Writing in a 2008 edition of the Pan-Pacific Entomologist, Zavortink and fellow entomologist Sandra Shanks, now of Port Townsend, Wash., pointed out that several papers “have documented its spread from neighboring areas in the northeastern United States and southern Canada” and that the species has since crossed the country. It was confirmed in Colorado in 2005, Missouri in 2006, and Maine, Michigan, Maryland and California (Sunnyvale) in 2007, the entomologists wrote.
Records show it was first collected in Davis on July 26, 2007.
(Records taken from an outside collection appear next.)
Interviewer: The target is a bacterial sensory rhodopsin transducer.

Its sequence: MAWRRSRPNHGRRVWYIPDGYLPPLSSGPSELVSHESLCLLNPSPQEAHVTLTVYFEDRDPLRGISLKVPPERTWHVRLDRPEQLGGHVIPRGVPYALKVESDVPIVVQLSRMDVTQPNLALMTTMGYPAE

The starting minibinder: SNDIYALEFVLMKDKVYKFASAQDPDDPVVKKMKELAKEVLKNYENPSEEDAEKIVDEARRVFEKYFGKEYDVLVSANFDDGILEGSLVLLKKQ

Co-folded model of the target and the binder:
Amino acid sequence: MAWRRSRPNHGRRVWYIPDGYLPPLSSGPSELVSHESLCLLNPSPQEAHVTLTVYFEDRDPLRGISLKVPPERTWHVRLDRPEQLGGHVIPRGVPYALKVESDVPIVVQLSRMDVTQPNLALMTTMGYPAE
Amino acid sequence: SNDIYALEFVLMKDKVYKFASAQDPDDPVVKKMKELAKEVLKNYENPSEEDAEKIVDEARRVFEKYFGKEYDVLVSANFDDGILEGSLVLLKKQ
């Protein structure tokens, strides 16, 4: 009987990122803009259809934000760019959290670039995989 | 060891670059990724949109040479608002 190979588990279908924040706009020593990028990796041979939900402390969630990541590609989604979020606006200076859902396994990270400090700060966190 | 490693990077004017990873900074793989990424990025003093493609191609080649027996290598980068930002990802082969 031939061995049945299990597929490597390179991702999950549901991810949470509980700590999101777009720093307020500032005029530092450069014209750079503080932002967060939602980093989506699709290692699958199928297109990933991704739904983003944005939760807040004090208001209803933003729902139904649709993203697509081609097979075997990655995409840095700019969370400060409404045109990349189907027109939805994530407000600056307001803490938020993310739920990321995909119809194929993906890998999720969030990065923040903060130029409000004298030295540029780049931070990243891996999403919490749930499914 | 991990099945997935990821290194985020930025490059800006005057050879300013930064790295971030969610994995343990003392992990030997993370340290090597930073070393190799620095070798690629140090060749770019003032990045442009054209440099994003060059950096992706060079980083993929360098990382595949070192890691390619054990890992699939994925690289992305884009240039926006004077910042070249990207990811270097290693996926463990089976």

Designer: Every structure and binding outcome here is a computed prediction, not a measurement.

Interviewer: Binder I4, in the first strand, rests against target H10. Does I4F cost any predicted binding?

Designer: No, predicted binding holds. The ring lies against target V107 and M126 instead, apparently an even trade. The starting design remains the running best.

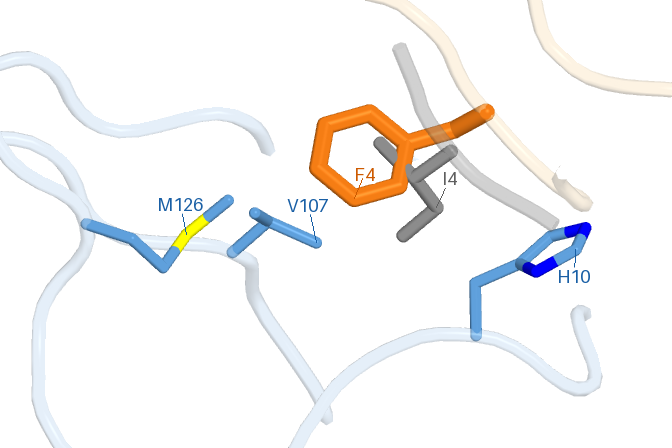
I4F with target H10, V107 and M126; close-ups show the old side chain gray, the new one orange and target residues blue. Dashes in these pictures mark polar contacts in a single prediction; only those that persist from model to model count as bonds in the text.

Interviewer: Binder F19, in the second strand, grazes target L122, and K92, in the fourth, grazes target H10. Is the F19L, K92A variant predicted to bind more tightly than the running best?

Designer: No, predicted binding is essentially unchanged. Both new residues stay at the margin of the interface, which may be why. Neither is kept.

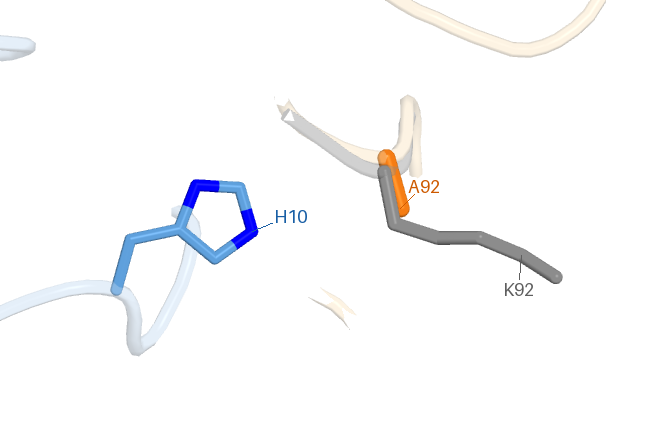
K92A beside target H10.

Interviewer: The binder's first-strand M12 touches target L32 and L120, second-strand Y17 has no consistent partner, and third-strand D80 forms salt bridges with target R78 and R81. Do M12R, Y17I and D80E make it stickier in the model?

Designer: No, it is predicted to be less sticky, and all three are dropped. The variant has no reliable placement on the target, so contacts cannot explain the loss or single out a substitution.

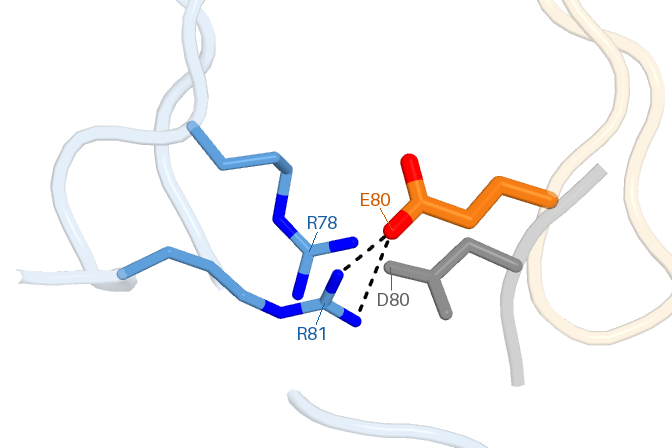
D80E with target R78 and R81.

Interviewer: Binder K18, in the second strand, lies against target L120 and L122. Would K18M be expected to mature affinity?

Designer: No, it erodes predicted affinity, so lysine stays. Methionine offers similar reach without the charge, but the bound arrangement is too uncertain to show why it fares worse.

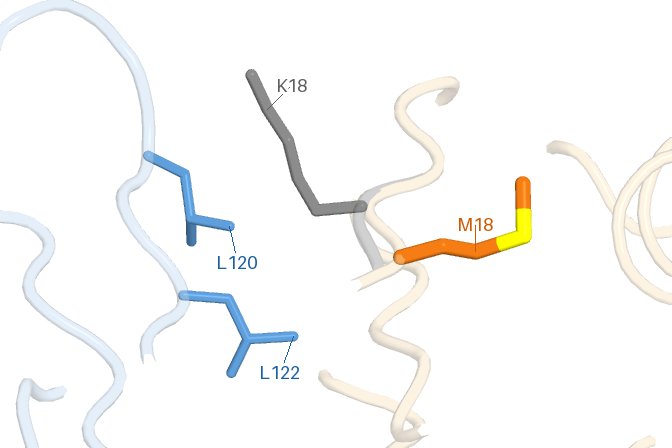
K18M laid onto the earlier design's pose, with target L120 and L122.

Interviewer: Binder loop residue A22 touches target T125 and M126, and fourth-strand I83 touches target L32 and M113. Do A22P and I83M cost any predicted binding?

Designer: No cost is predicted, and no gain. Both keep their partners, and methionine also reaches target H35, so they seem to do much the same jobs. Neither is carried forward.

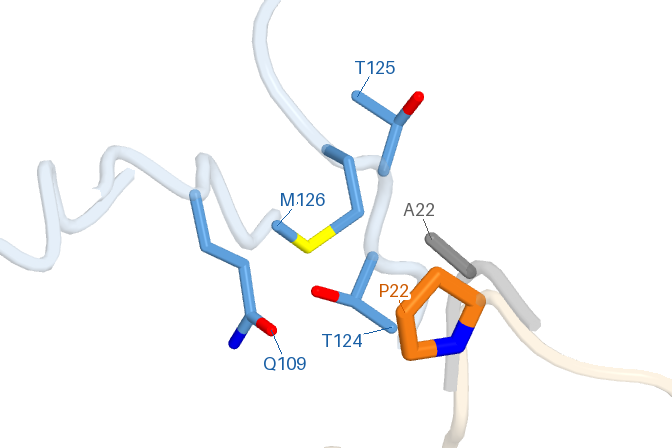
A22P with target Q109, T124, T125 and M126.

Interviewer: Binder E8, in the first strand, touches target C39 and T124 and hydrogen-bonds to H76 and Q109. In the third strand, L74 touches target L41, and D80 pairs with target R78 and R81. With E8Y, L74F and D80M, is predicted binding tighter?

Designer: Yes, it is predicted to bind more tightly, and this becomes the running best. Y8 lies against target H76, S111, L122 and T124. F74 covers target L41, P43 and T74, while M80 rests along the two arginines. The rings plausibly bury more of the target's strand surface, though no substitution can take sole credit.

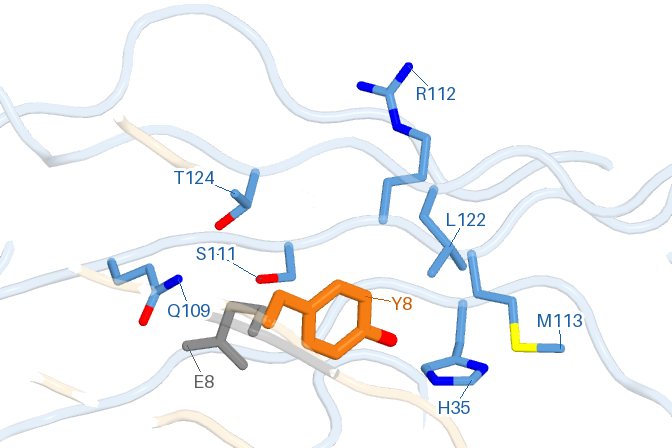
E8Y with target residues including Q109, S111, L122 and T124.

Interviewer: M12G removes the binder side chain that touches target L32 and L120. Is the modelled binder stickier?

The wool carder bee nests in convenient cavities such as old beetle holes and hollow stems, according native pollinator specialist Robbin Thorp, emeritus professor entomology at UC Davis. Its plant preferences include lamb’s ear (Stachys byzantine, in the mint family Lamiaceae), a perennial grown for its fuzzy, silvery gray-green foliage. It’s also been collected in the figwort/snapdragon family (Scrophulariacae) and the pea and bean family (Fabaceae), according to the Zavortink-Shanks research.
And in our yard, it seems to prefer three plants: lamb's ear, catmint, and lavender.
- Author: Kathy Keatley Garvey
If you've ever been to Angel Island or Alcatraz Island in the San Francisco Bay, you may have seen them.
Bumble bees.
And sometimes if you're fishing in the Bay, a bumble bee may land on your boat.
That was the case Monday, May 28 when the sportsfishing charter boat, The Morning Star, left its berth at Loch Lomond Marina, San Rafael, and headed out to the Bay to search for what skipper Gordon Hough calls "meals on reels."
The Morning Star encountered the bumble bee about two miles north of Angel Island, near the Richmond-San Rafael Bridge.
Native pollinator specialist Robbin Thorp, emeritus professor of entomology at UC Davis, later identified it from the photo below as a female Bombus vosnesenskii.
Nobody was catching any halibut or stripers at the time, so some of the anglers caught an image of the yellow-faced bumble bee.
"I thought it was remarkable to see a bee flying around in the middle of nowhere," said Hough.
"She was probaby just too lazy to fly the distance and decided to hitch a ride," quipped Thorp. "Wonder if she does a daily commute to find a better patch of flowers."
Thorp says that bumble bees are "larger, stronger fliers than honey bees and can potentially fly for several miles."
"They have occasionally been found on boats off shore, but like honey bees, they tend not to forage across wide strips of water," Thorp says.
UC Davis forensic entomologist Robert Kimsey, who does fly research on Alcatraz, has seen bumble bees on Alcatraz, too. No honey bees, but bumble bees.
As for Hough, he says he has no plans to offer bumble bee charters.